Kuwait Petroleum CEO: No Alternative To Oil, Gas In ‘Foreseeable Future’
Forecasts of a steep reduction in oil and gas demand by 2050 do not add up because a viable replacement does not exist, according to Shaikh Nawaf Saud Al Sabah.
The deputy chair and CEO of Kuwait Petroleum Corporation spoke at the World Petroleum Congress in Calgary this week.
“The way we look at it in Kuwait is this is an energy transition and not an energy switch,” said Al Sabah. “It requires quite a bit of time to move through the energy position we are in right now to the end state where we need to be.
“When we looked at what the end state is going to look like, when we look at 2030 or 2050 even, we see that in any of those energy mixes there will be an essential role for oil and gas,” he added. “Because, having a policy that is an either/or doesn’t make any sense when the world essentially needs an … all-of-the-above, essentially, as part of the energy mix.”
Al Sabah noted the need for this mix to include renewables such as solar and wind, among others. He, added, however, “it is going to have to continue to include hydrocarbons for the simple reason all the other ones will not be enough to power the world.”
The CEO touched on the world’s anticipated population increase by 2050 and corresponding energy demand.
“That energy is going to have to come from some place,” Al Sabah said, adding he expects an “essential part of that pie will be oil and gas.”
Moderator Jackie Forrest, executive director of ARC Energy Research Institute, brought up the International Energy Agency’s (IEA) forecast on oil and gas demand.
In its World Energy Outlook 2021, the report says, “If all today’s announced climate pledges are met, the world would still be consuming 75 million oil barrels per day by 2050 — down from around 100 million today — but that plummets to 25 million in the Net Zero Emissions (NZE) by 2050 Scenario.”
“The IEA’s estimate cannot put forward any credible alternative to oil and gas in the energy mix that will get the world the energy that the world is going to demand by 2050,” said Al Sabah.
“There is no mechanism to get you there right now,” he added. “I think the IEA recognizes that and if you read the fine print and foot notes, you will see that it relies on essentially a huge leap of faith on new technology that’s magically going to appear at some point in the future.

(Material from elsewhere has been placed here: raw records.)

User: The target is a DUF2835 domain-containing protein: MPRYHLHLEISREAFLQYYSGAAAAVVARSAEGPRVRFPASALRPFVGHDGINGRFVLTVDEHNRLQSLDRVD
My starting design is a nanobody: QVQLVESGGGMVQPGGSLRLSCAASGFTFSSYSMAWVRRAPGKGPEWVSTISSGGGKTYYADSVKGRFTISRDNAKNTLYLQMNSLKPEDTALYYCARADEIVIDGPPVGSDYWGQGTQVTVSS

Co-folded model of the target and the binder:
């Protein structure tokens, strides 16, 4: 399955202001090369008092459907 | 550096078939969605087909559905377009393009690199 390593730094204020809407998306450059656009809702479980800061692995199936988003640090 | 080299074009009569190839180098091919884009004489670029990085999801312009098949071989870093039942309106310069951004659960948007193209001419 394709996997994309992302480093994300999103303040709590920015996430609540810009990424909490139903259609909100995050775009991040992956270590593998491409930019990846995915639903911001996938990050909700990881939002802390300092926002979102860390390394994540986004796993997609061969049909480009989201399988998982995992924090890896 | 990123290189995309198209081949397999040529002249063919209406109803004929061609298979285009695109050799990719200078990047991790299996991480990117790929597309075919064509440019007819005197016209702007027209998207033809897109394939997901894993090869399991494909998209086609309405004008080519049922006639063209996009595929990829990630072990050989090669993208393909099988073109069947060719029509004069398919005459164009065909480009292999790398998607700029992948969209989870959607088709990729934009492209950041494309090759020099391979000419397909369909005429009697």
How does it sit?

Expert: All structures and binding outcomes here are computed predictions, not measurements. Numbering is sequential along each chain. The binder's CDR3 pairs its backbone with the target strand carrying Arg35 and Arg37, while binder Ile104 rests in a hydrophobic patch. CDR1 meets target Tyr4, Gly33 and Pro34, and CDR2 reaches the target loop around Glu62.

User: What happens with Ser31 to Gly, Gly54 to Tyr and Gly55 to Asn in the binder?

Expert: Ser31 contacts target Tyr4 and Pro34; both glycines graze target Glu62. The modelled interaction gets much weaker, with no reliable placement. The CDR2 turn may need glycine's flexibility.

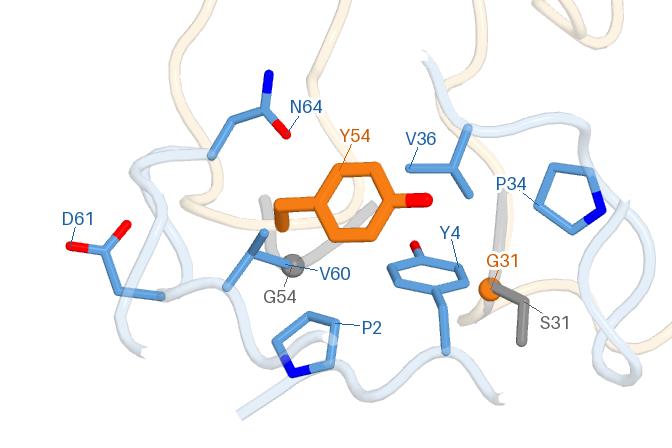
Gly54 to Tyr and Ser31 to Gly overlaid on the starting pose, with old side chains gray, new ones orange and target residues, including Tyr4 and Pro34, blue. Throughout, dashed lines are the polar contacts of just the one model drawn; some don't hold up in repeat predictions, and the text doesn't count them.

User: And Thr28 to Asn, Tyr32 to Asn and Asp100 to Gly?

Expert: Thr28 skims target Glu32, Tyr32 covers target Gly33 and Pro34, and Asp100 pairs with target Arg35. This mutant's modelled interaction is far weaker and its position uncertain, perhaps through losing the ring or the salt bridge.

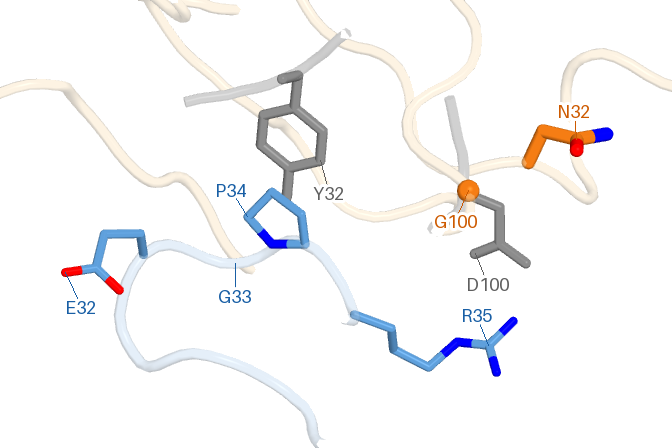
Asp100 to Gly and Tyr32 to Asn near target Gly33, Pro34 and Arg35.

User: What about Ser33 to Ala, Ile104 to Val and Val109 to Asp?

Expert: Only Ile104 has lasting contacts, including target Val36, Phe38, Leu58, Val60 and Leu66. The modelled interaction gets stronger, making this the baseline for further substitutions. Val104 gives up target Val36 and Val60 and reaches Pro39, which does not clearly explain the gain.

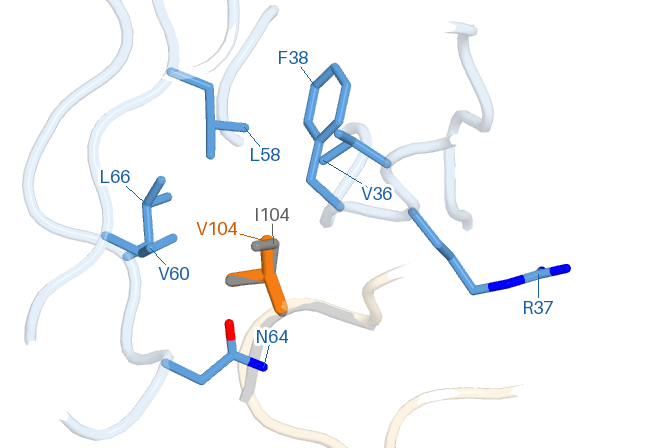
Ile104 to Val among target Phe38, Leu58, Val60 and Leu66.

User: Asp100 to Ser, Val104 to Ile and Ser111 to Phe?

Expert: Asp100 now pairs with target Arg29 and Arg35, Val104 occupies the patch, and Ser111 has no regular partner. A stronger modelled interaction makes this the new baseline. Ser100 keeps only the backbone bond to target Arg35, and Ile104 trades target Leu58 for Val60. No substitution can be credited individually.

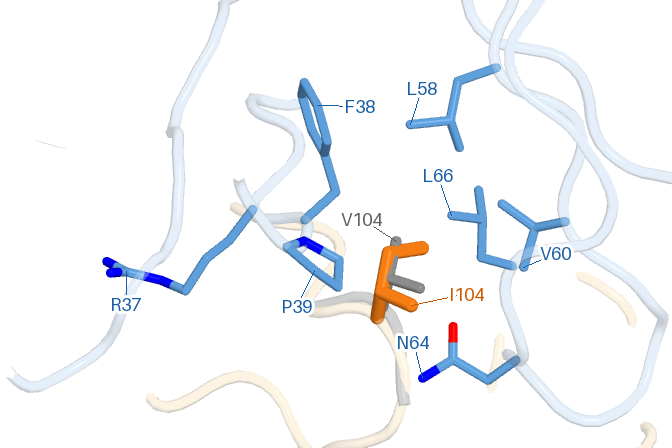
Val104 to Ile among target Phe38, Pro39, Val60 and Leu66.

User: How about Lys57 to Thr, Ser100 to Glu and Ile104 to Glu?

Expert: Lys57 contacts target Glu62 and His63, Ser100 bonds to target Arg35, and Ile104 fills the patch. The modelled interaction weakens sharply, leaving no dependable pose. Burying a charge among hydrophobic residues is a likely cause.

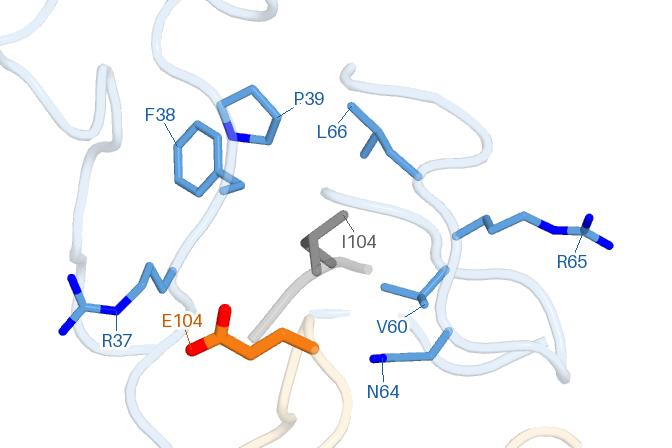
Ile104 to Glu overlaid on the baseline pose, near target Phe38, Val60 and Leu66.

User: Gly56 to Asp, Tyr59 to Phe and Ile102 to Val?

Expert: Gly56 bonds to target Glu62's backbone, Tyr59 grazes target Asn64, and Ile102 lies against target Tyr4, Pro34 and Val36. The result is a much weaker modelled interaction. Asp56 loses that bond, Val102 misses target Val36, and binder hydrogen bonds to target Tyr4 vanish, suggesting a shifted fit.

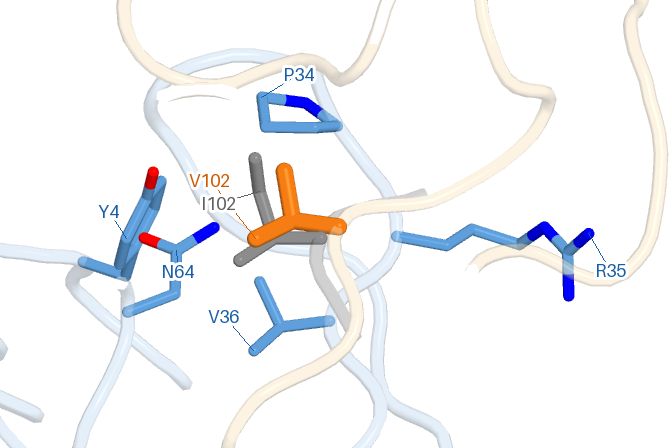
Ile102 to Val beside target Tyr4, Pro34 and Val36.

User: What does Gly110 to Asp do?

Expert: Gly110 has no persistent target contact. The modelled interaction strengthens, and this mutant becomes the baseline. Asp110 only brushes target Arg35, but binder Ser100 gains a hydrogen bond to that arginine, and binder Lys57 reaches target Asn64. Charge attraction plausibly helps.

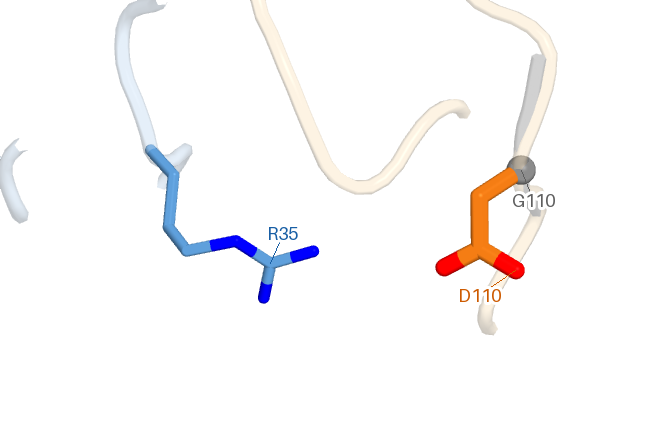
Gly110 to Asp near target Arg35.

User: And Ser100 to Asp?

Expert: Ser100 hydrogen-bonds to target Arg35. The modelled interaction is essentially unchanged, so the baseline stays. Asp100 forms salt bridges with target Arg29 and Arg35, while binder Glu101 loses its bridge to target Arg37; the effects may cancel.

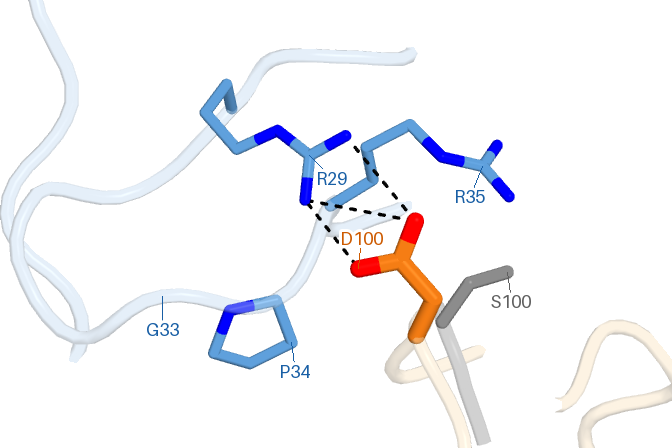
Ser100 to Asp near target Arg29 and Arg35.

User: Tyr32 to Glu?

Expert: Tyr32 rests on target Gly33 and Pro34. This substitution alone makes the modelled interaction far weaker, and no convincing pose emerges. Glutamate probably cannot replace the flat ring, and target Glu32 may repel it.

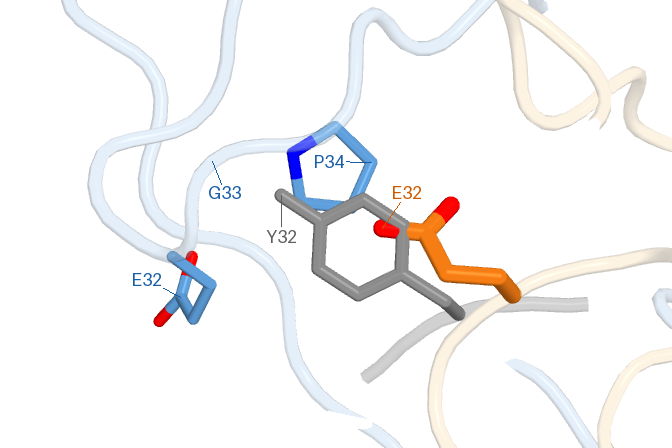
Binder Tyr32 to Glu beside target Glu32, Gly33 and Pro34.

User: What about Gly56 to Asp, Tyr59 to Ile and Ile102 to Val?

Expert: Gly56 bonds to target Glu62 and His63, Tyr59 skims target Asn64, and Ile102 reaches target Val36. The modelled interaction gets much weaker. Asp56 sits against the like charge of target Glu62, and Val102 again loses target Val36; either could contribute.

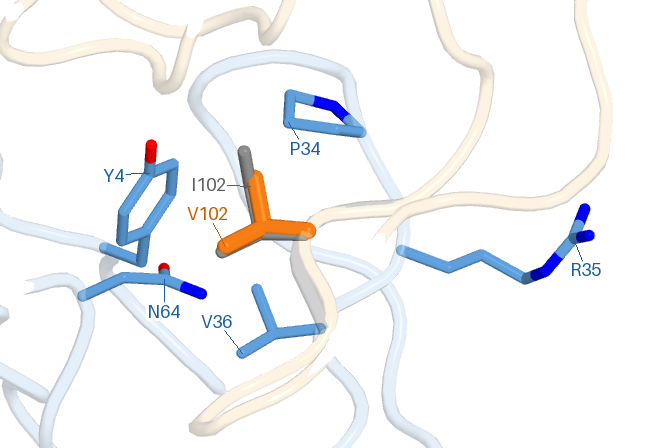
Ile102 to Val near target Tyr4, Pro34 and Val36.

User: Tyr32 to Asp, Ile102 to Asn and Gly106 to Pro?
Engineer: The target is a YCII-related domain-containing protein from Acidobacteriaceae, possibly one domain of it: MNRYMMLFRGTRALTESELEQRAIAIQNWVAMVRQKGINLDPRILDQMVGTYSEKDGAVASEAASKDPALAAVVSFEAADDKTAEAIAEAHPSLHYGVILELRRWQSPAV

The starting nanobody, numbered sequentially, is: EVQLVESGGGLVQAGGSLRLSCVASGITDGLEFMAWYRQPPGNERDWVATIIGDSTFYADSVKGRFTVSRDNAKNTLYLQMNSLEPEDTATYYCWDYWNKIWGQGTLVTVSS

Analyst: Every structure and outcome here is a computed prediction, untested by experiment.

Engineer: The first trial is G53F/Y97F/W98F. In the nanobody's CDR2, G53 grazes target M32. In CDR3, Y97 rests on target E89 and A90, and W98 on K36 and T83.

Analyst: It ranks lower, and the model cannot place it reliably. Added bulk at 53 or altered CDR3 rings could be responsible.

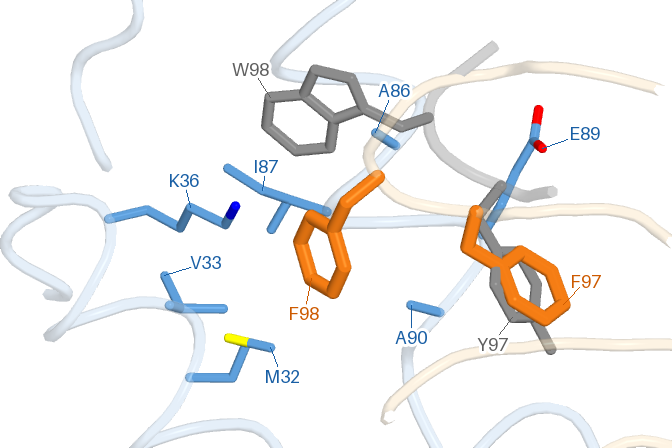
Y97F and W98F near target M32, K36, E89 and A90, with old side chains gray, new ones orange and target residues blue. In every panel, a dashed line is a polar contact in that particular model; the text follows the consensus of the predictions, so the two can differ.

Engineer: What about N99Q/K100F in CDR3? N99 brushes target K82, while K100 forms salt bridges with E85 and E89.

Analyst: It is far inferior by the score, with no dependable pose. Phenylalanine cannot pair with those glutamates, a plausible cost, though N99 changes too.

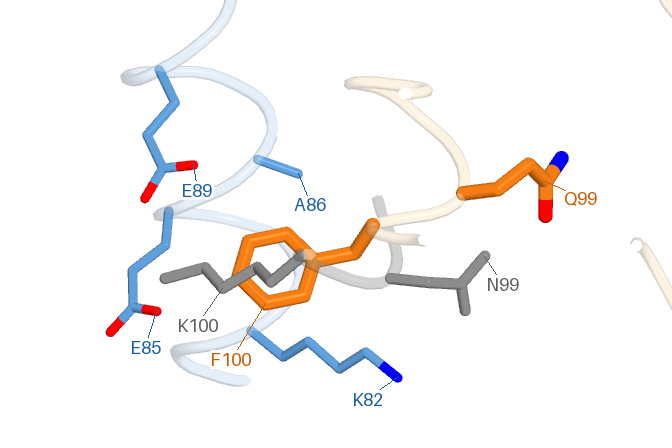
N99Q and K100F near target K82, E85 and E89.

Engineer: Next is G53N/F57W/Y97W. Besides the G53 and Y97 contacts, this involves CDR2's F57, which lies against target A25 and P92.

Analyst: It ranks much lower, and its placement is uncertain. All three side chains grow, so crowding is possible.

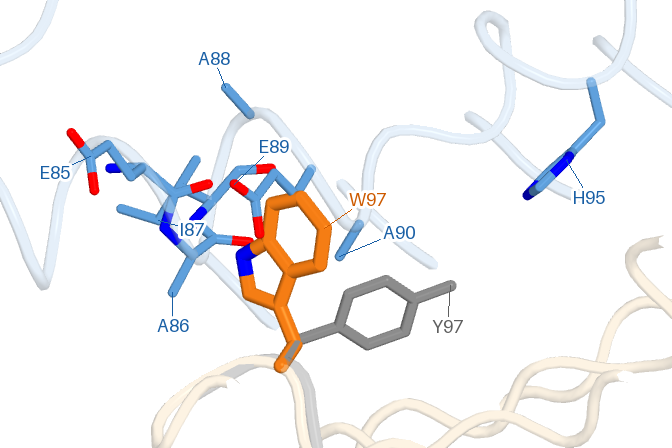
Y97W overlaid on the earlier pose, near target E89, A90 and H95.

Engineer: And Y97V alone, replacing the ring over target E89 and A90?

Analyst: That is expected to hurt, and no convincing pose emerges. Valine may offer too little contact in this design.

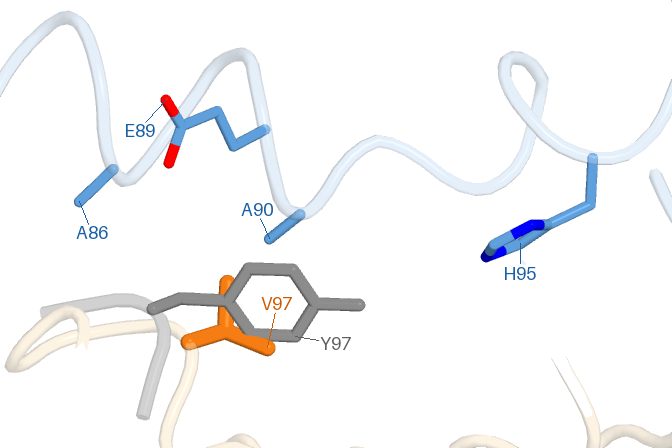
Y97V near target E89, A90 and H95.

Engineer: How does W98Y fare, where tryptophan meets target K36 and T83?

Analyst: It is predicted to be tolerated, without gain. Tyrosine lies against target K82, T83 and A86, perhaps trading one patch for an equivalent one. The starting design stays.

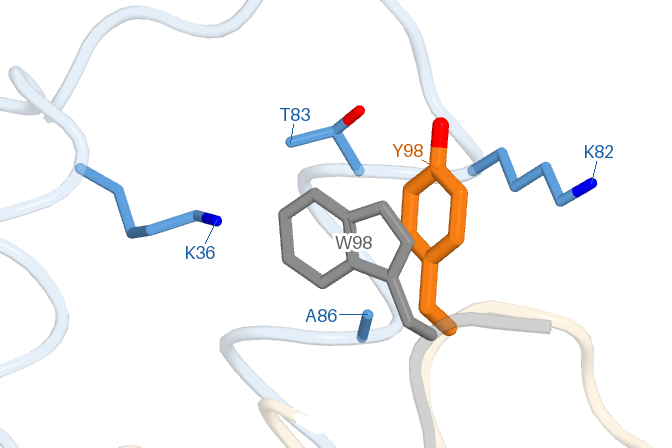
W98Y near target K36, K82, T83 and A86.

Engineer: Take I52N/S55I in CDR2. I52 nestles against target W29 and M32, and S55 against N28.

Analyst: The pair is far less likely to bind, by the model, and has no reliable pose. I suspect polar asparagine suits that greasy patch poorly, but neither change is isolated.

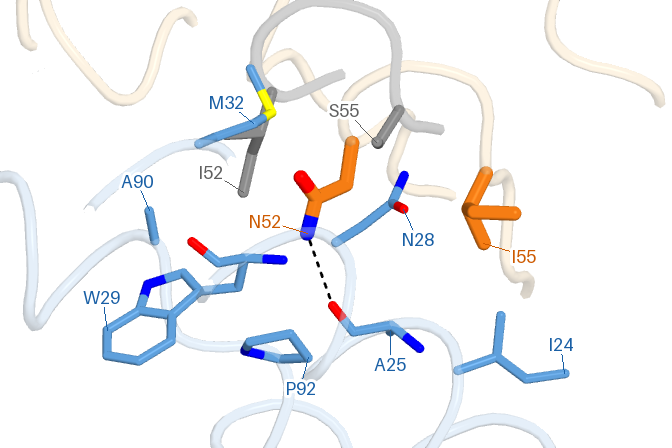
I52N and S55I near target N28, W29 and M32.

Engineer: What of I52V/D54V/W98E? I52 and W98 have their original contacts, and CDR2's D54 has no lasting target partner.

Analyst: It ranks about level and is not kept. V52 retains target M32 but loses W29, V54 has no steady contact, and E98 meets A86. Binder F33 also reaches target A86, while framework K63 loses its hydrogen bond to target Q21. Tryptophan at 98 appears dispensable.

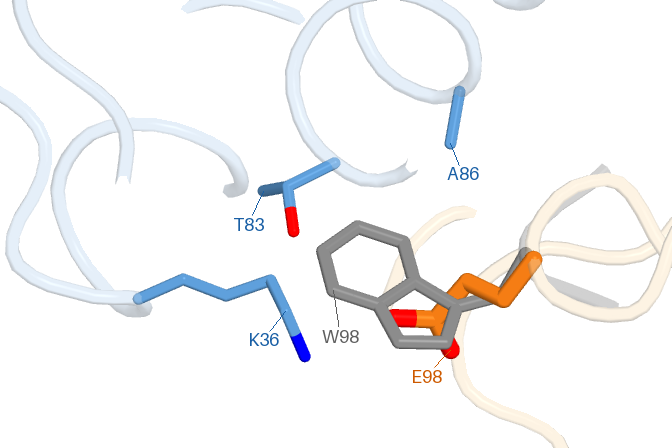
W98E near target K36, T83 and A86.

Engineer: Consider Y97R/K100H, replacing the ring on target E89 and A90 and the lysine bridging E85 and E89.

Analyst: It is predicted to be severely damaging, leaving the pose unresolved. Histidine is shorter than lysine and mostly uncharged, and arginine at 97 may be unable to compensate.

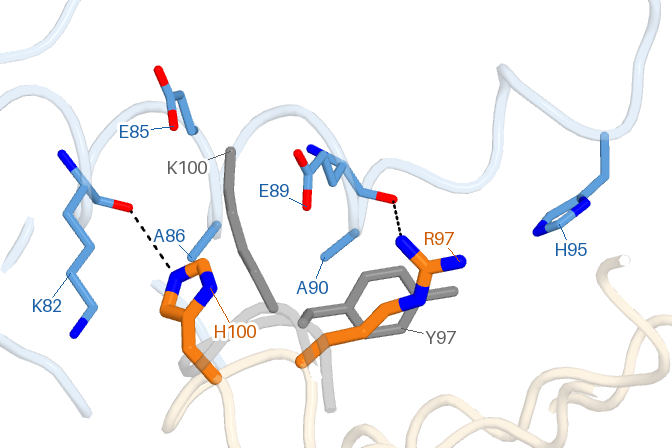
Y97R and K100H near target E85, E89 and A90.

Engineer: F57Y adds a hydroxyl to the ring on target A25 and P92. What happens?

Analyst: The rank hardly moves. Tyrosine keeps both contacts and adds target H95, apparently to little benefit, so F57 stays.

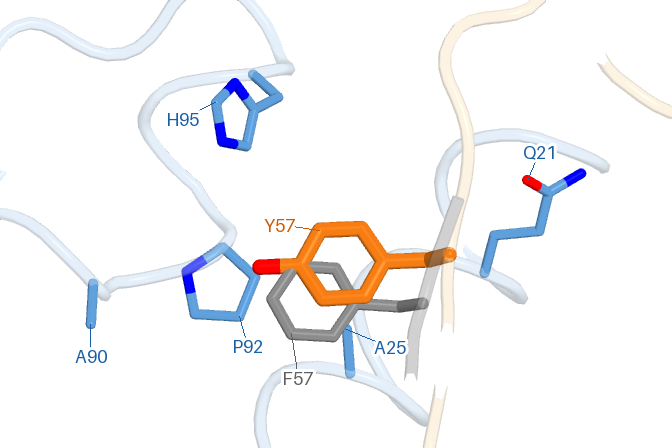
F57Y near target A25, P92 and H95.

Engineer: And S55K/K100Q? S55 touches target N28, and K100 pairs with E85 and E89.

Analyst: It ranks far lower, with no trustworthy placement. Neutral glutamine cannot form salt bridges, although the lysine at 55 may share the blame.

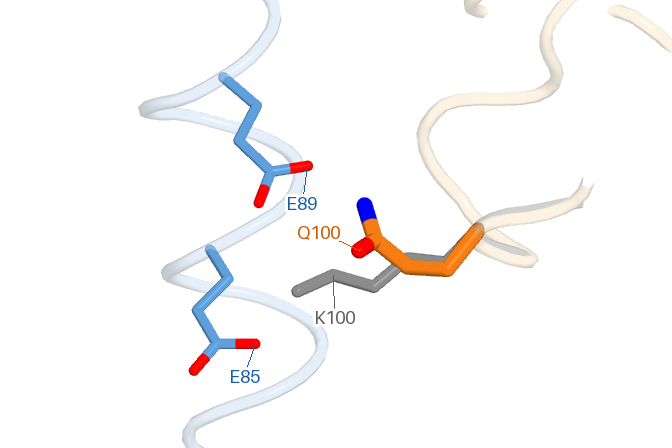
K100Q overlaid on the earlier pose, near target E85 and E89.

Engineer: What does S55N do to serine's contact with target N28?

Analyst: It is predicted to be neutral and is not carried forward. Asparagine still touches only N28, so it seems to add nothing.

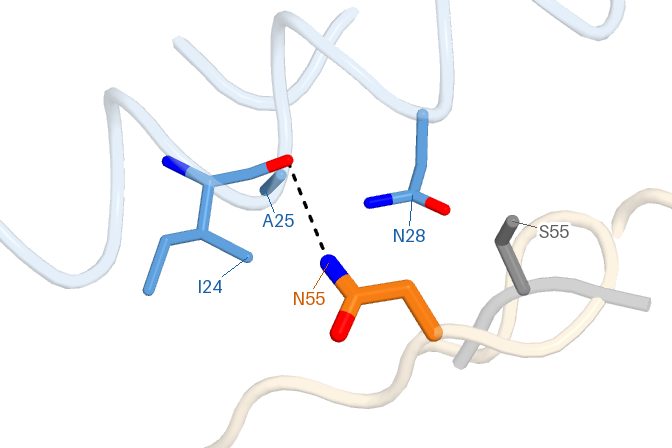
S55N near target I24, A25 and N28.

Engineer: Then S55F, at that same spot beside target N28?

That is not a way to plan for the future. That is a recipe for disaster.”
Al Sabah said he thinks Kuwait is in a prime position based on the carbon intensity of its bbls.
“One example, IOCs (international oil companies), some of their CEOs, friends of mine are quite proud of coming in at somewhere around 15 kilograms of CO2 equivalent Scope 1 Scope 2 emissions per barrel of oil produced. When they say that I say, ‘thank you very much, we are at a third of that if not less.’
“So, we start from a good position but then the question becomes: how do we maintain that position and then move ultimately to a net-zero target?”
His company is launching a net-zero strategy soon.
“That will entail massive investments and require a massive amount of collaboration, we need across the industry,” said Al Sabah. “Not just on the oil and gas companies but also the research institutions and frankly universities and … service companies.”
Decarbonize not replace
Al Sabah was asked for his thoughts going into COP28 in Dubai this November.
“We are excited by it because we feel this is the time where everyone will have a seat at the table and people will be able to have an open, frank dialogue,” he said.
“In the past, we see a dialogue that was … holding oil and gas to be essentially the devil that had to be exterminated, without realization that there is no alternative to that industry at this time, or anytime in the foreseeable future and we have to work together to decarbonize the barrel and not to replace it.”
Al Sabah pointed to the challenges around a world economy that indicates need for oil and gas but only for a set period of time.
“We want more investment, we want more quantities of it now, but we don’t want it the day after tomorrow,” he said, summing up this sentiment. “That is a recipe for disaster because companies, especially the major producers will not want to make the major investments [that] are going to have to be made to ensure that supply is available in the market, unless there is some sort of security of demand into the future.”